Do you fart freely in front of your wife/gf?

Whenever i know I am going to fart, i will cover my asshole with my palm and fart into it. Then I smell. Then I rank all my farts to see which day my fart is the most smelly.
 
the ques shld be, "Do u PCC in front of your wife/gf?
 
I never encountered a chio bu who farts. Chio bu never fart
 
I never encountered a chio bu who farts. Chio bu never fart
chitsu farts too. chosun chiobu named choi cummed and farted through her chitsu while consorting with moi in college. she was so embarassed she looked away rest of the copulation.
 
KNN! One office chiobu just let go in the lift at Republic Plaza. Lift door opened and she was the only one coming out. I stepped in and the bawu suddenly hit me. Damn fucking stink man! Don't know what she had eaten last night.
 
KNN! One office chiobu just let go in the lift at Republic Plaza. Lift door opened and she was the only one coming out. I stepped in and the bawu suddenly hit me. Damn fucking stink man! Don't know what she had eaten last night.

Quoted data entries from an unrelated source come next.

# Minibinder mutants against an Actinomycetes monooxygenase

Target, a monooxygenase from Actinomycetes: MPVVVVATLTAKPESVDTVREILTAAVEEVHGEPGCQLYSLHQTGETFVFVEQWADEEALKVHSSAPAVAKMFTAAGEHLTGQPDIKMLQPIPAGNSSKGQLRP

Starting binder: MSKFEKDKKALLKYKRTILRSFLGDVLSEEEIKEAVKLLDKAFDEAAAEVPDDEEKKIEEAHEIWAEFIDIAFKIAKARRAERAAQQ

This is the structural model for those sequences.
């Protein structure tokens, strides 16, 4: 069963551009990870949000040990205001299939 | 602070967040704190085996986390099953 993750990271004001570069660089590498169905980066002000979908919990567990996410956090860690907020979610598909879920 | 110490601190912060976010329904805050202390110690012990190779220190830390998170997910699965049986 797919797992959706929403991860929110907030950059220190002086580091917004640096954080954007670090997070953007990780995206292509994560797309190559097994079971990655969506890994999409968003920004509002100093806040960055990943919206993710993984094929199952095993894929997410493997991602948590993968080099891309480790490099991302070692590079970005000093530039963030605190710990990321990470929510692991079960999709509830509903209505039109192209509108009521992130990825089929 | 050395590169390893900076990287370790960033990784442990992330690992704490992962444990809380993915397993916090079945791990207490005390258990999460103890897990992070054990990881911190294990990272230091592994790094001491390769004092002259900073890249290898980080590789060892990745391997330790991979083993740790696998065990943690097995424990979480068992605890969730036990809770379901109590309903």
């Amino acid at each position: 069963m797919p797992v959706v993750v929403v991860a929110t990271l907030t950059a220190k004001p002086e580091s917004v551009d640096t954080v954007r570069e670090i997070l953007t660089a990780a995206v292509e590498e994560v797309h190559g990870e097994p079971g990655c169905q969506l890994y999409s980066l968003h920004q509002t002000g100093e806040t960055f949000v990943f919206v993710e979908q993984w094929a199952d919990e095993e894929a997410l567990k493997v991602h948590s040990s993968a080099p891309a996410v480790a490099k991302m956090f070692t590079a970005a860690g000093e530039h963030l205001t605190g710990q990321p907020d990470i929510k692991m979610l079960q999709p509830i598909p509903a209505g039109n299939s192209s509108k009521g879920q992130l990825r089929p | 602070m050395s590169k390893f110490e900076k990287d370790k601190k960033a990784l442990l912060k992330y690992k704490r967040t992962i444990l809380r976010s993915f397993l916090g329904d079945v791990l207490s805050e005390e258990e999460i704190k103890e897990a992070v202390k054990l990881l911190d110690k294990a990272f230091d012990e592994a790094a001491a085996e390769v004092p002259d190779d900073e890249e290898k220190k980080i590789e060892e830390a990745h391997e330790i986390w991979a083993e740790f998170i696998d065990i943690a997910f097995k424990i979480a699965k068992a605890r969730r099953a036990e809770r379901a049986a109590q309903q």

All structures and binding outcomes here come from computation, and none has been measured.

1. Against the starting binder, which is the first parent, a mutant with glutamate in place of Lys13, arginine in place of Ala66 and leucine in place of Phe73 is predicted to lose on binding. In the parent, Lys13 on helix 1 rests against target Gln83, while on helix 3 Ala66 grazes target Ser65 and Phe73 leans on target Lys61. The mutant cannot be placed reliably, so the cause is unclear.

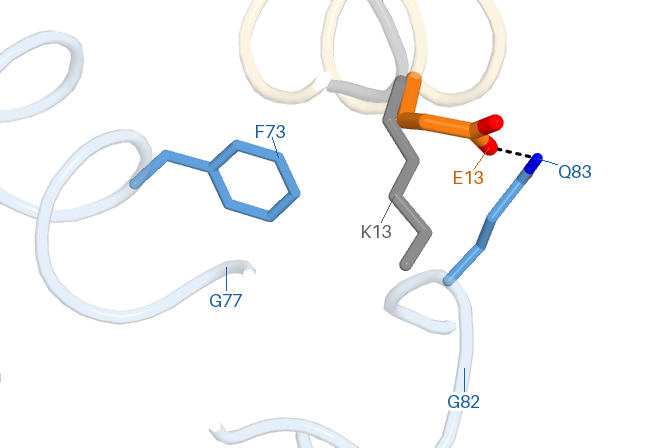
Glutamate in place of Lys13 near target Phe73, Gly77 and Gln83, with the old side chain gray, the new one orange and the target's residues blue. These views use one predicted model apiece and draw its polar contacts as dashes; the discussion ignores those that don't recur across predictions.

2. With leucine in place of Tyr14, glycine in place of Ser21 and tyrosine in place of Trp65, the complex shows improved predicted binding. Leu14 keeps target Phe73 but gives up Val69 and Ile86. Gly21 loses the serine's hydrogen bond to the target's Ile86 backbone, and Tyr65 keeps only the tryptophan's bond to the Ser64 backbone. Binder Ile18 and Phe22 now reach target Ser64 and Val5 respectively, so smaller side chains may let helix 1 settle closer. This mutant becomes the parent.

You should grab her back into the lift.
 
One thing for certain , whenever someone farts in a crowd , he or she will always turn and look around as if some one had done it
 
I know many gals have no qualms about farting freely in a pub or disco. The loud music will mask the sound of their flatulence.
 
KNN! One office chiobu just let go in the lift at Republic Plaza. Lift door opened and she was the only one coming out. I stepped in and the bawu suddenly hit me. Damn fucking stink man! Don't know what she had eaten last night.
minimalist dinner?
 
KNN! One office chiobu just let go in the lift at Republic Plaza. Lift door opened and she was the only one coming out. I stepped in and the bawu suddenly hit me. Damn fucking stink man! Don't know what she had eaten last night.
You should shout chow cheebye and make sure she hears it. Turn over and look at you. You point at her and say Yes, you are the chow cheebye.